PS this post is for Jeanne , who told me she once tried (and failed) to make a wooden shingle roof on a dolls house for her daughter.   This house shows how hard it must be to get it exactly right!

03 November 2011

Scandinavian Mini House

(hand made miniature wooden storage boxes in the foreground)

Brinja, who lives in Copenhagen and makes jewelry, decided to make a mini home of her real apartment, which is divine and has featured in magazines. 


What could have come across as an act of decorative egomania is instead rather wonderful.
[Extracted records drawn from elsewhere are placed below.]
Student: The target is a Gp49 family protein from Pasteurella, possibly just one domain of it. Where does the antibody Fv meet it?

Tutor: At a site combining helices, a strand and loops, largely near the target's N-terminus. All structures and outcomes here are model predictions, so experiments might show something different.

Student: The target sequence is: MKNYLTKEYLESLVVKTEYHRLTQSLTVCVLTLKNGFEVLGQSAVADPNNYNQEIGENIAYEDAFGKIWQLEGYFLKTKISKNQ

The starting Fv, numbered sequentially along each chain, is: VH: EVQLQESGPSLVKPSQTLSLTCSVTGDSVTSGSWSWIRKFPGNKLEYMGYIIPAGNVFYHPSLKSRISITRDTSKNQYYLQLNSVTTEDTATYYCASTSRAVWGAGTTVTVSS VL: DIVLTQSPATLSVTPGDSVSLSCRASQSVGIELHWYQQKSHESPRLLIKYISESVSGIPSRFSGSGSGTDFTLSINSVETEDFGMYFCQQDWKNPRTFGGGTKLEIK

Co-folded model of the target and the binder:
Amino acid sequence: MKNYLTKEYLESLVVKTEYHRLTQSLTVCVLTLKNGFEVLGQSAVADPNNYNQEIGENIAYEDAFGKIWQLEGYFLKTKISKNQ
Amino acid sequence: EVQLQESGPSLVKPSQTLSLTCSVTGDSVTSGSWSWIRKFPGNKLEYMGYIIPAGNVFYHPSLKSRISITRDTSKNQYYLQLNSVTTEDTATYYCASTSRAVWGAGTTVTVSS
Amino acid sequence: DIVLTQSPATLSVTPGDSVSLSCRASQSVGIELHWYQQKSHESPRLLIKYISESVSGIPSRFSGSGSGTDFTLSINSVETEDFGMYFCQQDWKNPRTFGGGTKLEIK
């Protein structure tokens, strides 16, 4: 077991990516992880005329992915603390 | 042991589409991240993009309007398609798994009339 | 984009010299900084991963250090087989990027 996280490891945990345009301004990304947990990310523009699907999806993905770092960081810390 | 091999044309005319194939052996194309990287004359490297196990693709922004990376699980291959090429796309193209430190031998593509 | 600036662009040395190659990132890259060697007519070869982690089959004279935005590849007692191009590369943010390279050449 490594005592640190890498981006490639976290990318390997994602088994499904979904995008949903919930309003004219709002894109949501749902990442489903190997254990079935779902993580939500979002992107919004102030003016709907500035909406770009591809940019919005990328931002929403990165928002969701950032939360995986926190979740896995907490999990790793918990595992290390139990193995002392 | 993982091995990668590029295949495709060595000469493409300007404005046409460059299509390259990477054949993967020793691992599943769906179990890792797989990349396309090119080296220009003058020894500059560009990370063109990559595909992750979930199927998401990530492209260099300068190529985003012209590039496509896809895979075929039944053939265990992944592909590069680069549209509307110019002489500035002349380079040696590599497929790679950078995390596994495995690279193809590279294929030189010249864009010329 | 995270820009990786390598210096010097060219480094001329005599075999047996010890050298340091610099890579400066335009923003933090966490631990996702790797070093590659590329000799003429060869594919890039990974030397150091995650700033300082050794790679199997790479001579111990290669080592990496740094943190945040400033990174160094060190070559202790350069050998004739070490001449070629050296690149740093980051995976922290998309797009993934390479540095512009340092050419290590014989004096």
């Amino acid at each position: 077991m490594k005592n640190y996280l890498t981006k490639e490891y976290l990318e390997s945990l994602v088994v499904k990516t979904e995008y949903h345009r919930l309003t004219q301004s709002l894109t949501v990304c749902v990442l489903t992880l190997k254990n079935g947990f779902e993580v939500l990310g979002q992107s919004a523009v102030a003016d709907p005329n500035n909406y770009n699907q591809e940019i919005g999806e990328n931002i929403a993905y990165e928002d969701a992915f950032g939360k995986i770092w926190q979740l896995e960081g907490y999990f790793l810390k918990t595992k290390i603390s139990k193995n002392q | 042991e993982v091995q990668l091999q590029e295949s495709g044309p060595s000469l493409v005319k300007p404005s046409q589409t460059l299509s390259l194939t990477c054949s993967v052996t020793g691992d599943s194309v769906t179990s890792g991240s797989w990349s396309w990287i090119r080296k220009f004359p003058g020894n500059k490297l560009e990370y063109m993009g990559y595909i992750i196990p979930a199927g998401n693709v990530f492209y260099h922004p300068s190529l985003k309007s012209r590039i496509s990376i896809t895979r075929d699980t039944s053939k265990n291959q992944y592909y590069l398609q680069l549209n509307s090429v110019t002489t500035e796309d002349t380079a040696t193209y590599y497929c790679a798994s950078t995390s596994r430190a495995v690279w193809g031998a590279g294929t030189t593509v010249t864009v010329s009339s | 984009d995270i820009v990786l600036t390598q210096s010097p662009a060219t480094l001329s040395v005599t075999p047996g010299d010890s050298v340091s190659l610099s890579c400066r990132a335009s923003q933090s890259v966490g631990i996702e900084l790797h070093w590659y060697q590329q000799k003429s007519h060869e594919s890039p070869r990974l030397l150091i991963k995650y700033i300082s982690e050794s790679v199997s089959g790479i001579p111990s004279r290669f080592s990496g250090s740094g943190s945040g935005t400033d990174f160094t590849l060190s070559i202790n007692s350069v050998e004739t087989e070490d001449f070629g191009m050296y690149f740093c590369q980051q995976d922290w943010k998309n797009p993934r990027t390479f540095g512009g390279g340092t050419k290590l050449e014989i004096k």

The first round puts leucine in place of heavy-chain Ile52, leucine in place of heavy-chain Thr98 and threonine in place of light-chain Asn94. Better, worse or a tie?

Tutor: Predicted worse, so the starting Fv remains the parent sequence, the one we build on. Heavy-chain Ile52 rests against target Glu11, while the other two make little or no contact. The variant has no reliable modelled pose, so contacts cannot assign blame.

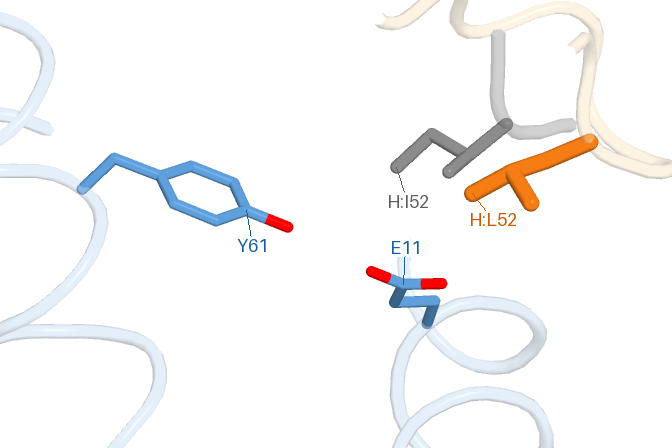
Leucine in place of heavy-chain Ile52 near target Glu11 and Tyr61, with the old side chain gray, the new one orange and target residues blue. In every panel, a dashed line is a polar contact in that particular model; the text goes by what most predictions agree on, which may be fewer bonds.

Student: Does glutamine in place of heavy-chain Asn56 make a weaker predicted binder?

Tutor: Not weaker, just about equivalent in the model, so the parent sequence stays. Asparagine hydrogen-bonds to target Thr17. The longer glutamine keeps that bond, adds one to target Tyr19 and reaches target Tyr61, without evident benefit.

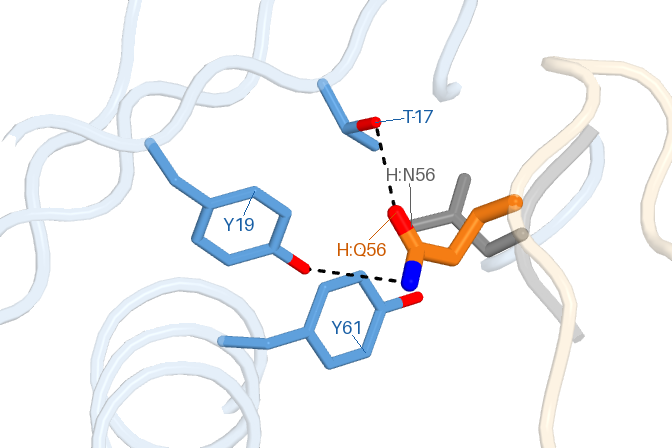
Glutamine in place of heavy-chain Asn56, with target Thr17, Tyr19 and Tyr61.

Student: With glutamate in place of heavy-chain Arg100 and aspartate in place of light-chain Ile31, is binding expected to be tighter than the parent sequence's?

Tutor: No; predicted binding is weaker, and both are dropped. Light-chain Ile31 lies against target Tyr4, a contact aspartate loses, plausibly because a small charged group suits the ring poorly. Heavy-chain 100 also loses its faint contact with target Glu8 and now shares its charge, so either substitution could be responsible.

It is not an overly ambitious house, as it only has two rooms (for example she has not included a kitchen), but there is still a lot of detail, particularly in the wall of shelves you can see to the left of the photo below. 


It works because she has such special little pieces around her home.  Like this yellow cot, which has been faithfully reproduced (it was made for her by a reader in Poland, how sweet is that?)



Here is her dining area, in actual size and miniature.



And here is one of her chairs, sitting behind the miniature replica she made. 



Brinja began her blog in 2008, when she had already started her mini home, so it is a bit hard to work out why she began the project.   But now of course every time she buys a new item for her home she has to make a new mini one to match.. 

To see the whole project, visit her here. 

01 November 2011

Frida Kahlo



This labour of love created by artist Elsa Mora for her daughter is a miniature of Frida Kahlo's studio.  

She used a kit doll house, available from here.  She doesn't say much about how she created this amazing little house, except that it took 'months' to complete it.   


You can see in the background to the right a copy of the painting which hung in Frida's studio.  It has some lovely details like the rickety wooden ladder and the little Mexican baskets hanging at the side. 

What a beautiful place. And no horrible Diego Rivera lurking in the background either.  

Elsa's blog is here



And here's a reality check - this is an image of Frida Kahlo's actual studio.




And here is a painting by Damian Elwes of her studio.  This artist paints the imagined studios of a number of artists like Dali and Mattisse.  



I love the studied messiness of a studio.  A really big challenge for a doll house.